→ **Data provided**:
--- START ---

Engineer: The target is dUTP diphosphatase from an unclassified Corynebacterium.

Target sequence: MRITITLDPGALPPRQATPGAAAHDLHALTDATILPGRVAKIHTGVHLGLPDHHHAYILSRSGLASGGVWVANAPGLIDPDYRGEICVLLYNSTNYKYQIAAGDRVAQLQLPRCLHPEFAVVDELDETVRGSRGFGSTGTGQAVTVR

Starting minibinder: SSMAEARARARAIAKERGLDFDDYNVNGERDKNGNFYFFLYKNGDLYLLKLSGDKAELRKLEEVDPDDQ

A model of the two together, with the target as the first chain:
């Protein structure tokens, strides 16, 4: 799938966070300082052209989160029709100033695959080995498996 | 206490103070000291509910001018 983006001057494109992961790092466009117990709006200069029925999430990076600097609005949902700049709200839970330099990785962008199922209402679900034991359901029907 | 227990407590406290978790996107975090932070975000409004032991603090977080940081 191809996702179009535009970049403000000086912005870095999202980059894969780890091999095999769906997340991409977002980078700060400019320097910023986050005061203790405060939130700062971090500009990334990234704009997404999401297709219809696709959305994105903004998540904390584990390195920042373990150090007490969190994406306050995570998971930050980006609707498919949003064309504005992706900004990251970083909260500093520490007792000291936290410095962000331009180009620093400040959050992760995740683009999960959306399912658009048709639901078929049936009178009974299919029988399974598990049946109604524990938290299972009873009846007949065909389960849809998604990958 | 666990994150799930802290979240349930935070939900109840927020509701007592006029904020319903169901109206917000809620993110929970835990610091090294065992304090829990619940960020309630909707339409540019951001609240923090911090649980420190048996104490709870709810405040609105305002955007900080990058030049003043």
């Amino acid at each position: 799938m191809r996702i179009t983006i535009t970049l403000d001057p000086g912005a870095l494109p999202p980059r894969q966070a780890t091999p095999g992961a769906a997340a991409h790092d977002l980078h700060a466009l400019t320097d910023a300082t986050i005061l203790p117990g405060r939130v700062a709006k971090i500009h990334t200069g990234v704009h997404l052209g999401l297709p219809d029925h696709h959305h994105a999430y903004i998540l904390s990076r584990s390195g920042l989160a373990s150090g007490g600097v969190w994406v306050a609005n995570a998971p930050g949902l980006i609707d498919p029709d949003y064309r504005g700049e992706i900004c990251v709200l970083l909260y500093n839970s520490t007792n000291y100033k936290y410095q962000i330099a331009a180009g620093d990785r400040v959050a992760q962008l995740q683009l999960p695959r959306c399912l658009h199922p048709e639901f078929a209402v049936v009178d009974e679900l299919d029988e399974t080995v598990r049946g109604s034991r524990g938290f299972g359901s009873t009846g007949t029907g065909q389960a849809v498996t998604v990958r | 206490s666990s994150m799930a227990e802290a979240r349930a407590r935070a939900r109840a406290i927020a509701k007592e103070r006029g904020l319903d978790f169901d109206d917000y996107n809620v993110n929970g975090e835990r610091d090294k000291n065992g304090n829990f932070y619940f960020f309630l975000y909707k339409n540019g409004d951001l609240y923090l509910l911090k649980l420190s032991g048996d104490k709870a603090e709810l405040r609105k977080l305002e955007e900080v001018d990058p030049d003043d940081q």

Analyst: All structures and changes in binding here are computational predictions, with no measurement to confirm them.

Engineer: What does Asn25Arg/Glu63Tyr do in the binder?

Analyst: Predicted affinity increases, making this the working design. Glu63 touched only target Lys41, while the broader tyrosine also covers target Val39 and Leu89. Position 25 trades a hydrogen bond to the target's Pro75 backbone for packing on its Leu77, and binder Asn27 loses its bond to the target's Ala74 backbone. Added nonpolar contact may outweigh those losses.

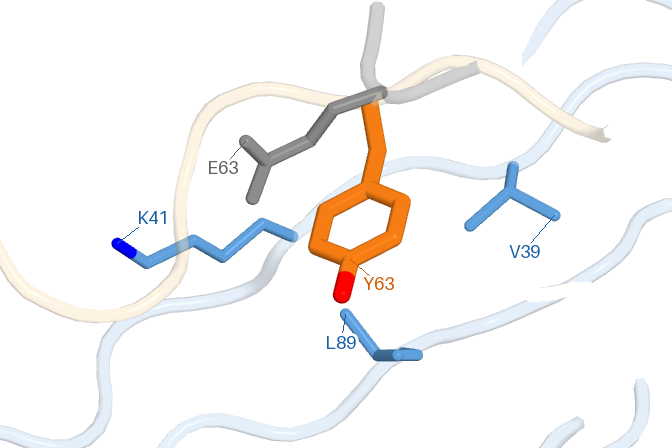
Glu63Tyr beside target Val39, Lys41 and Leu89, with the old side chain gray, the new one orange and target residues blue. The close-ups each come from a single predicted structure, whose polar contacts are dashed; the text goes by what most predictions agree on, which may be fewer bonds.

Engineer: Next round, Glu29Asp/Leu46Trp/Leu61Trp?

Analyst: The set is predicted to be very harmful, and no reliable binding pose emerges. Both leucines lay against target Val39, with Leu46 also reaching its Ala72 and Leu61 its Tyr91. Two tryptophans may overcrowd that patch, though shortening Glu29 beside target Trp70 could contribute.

--- END ---

→ **Task prompt**: Reproduce, with both ends included, the lines from the one holding "Engineer: Next round, Glu29Asp/Leu46Trp/Leu61Trp?" to the end of the records above.

→ **Task answer**:
Engineer: Next round, Glu29Asp/Leu46Trp/Leu61Trp?

Analyst: The set is predicted to be very harmful, and no reliable binding pose emerges. Both leucines lay against target Val39, with Leu46 also reaching its Ala72 and Leu61 its Tyr91. Two tryptophans may overcrowd that patch, though shortening Glu29 beside target Trp70 could contribute.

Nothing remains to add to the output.